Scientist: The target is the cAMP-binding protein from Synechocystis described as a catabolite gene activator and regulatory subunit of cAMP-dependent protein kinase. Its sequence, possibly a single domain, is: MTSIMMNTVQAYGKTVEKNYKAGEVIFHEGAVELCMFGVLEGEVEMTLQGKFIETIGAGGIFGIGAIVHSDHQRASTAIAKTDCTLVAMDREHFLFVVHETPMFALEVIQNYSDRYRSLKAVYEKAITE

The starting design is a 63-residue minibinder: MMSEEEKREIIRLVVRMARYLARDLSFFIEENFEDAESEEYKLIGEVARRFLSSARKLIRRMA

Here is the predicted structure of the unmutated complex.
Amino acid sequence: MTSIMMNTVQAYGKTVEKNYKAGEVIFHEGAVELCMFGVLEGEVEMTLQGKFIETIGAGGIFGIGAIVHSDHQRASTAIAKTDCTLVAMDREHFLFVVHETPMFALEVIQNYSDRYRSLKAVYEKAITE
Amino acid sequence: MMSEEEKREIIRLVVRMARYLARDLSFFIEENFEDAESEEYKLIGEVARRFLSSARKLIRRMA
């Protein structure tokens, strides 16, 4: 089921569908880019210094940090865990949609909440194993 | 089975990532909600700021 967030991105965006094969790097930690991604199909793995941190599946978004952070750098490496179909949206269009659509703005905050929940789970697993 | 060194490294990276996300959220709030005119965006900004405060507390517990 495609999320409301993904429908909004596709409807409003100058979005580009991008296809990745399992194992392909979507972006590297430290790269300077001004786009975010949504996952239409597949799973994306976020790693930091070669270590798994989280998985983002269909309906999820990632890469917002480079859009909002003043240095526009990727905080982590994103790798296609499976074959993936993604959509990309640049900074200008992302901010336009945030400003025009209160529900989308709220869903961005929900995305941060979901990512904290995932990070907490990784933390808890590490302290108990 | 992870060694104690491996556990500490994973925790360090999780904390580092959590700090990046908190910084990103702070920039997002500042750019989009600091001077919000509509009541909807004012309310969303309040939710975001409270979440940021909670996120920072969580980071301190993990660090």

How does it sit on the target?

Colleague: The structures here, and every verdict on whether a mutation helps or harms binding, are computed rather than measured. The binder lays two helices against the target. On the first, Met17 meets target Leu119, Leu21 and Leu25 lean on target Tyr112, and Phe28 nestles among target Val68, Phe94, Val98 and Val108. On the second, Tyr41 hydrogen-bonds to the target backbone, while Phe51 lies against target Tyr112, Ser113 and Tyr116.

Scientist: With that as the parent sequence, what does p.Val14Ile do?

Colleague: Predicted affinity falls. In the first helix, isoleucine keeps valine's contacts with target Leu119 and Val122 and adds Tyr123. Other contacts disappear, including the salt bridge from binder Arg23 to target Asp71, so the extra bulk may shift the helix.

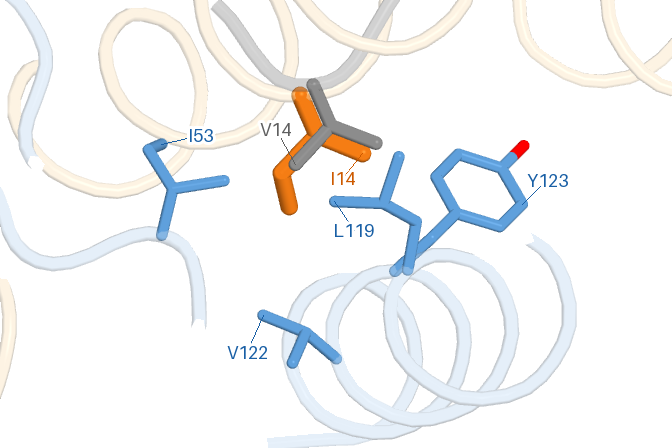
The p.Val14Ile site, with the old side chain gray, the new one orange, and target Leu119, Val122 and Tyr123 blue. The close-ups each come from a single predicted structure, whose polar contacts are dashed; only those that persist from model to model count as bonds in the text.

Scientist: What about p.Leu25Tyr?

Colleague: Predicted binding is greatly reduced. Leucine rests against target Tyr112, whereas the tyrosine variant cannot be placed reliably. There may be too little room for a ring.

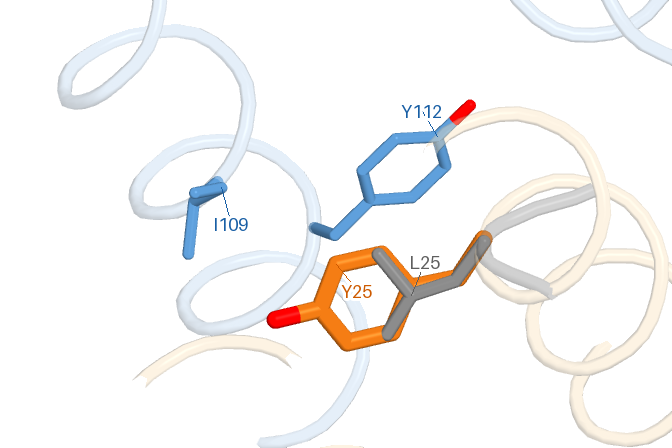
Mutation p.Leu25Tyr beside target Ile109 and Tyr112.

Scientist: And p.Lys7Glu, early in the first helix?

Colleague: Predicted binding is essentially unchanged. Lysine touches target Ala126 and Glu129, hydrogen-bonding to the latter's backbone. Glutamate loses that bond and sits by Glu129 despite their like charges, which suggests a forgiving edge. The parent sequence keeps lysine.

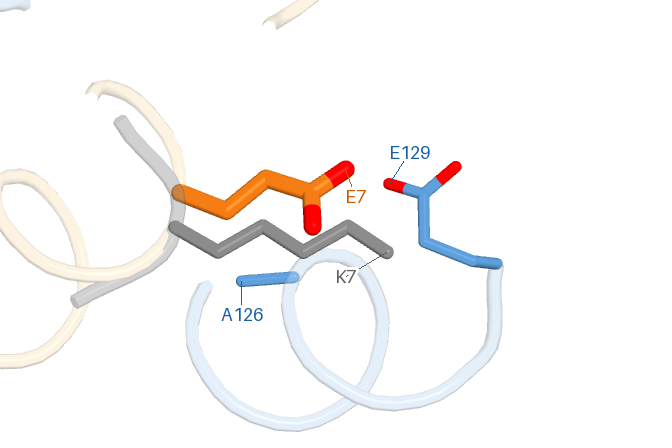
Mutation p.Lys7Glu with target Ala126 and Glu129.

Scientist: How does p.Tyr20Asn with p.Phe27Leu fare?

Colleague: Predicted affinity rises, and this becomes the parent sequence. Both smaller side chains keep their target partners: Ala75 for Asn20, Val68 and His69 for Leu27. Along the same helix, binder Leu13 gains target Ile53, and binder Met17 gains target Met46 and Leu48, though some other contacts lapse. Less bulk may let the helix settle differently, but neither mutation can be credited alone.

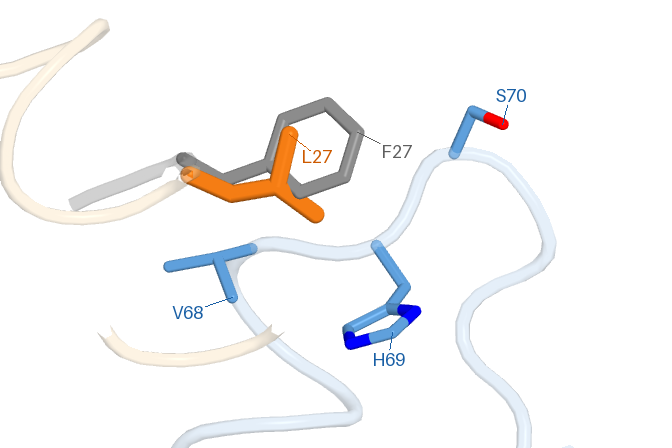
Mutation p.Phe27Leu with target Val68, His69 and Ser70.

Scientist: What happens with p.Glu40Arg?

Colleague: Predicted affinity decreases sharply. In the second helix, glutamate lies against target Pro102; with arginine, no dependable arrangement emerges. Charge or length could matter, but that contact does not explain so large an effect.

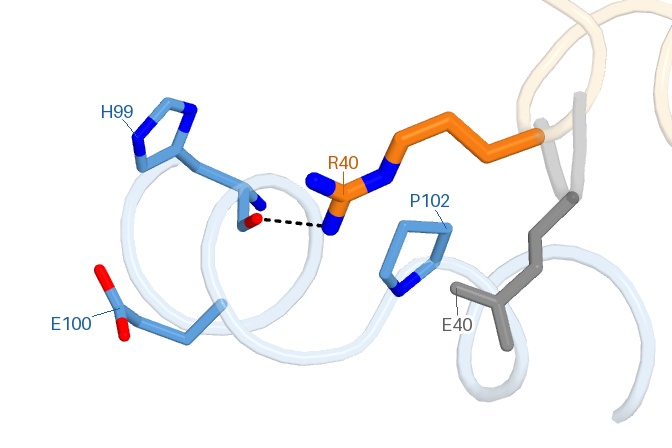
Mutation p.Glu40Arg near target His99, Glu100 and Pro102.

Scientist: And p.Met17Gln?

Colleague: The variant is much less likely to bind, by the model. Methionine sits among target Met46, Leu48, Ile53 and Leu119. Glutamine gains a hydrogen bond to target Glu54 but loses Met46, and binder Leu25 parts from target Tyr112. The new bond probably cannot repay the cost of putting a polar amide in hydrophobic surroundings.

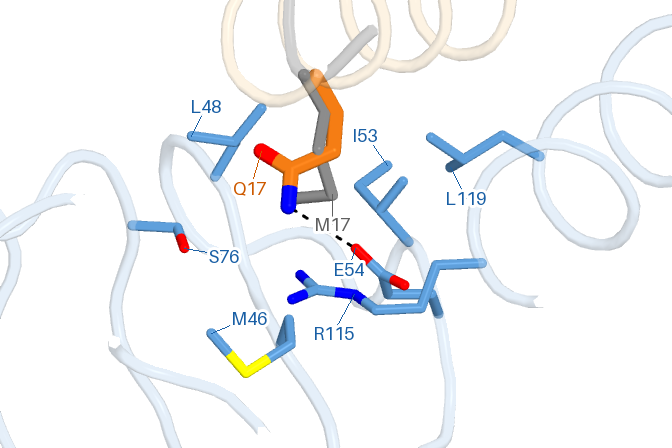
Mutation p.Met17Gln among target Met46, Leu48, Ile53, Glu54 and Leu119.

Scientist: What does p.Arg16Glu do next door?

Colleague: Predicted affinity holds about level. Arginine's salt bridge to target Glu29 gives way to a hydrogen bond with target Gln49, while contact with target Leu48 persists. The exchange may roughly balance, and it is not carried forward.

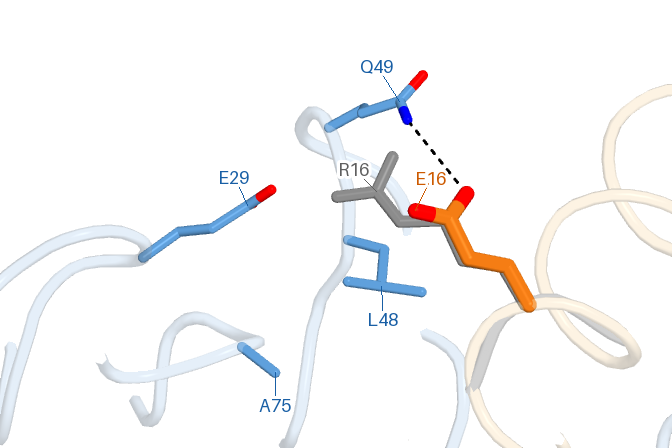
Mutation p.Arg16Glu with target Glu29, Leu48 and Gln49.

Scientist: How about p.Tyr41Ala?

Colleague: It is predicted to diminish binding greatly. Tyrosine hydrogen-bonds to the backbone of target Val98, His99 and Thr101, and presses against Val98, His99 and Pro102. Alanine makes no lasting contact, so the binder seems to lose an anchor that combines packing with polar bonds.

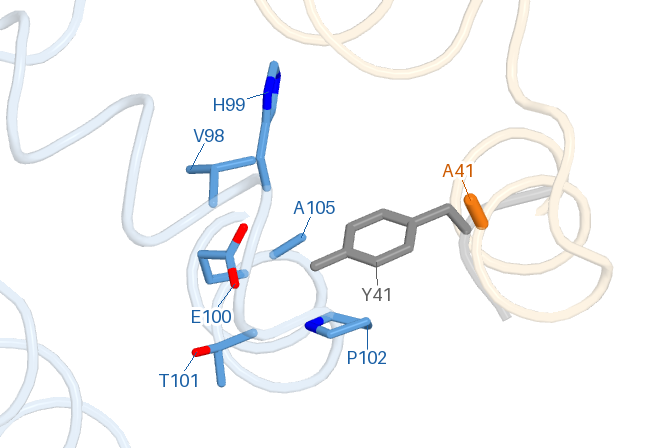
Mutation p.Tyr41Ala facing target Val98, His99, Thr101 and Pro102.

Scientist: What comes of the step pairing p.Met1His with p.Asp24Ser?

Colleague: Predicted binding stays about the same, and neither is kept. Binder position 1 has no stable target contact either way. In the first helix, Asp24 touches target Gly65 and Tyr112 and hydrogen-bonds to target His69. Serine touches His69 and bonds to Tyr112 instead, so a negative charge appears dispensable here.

══════════════════════════════

» PROBLEM TO WORK ON
Reproduce only the lines above, starting at the line with "Mutation p.Tyr41Ala facing" and ending at the line with "Scientist: What comes", exactly as written.

» EXERCISE RESULT
Mutation p.Tyr41Ala facing target Val98, His99, Thr101 and Pro102.

Scientist: What comes of the step pairing p.Met1His with p.Asp24Ser?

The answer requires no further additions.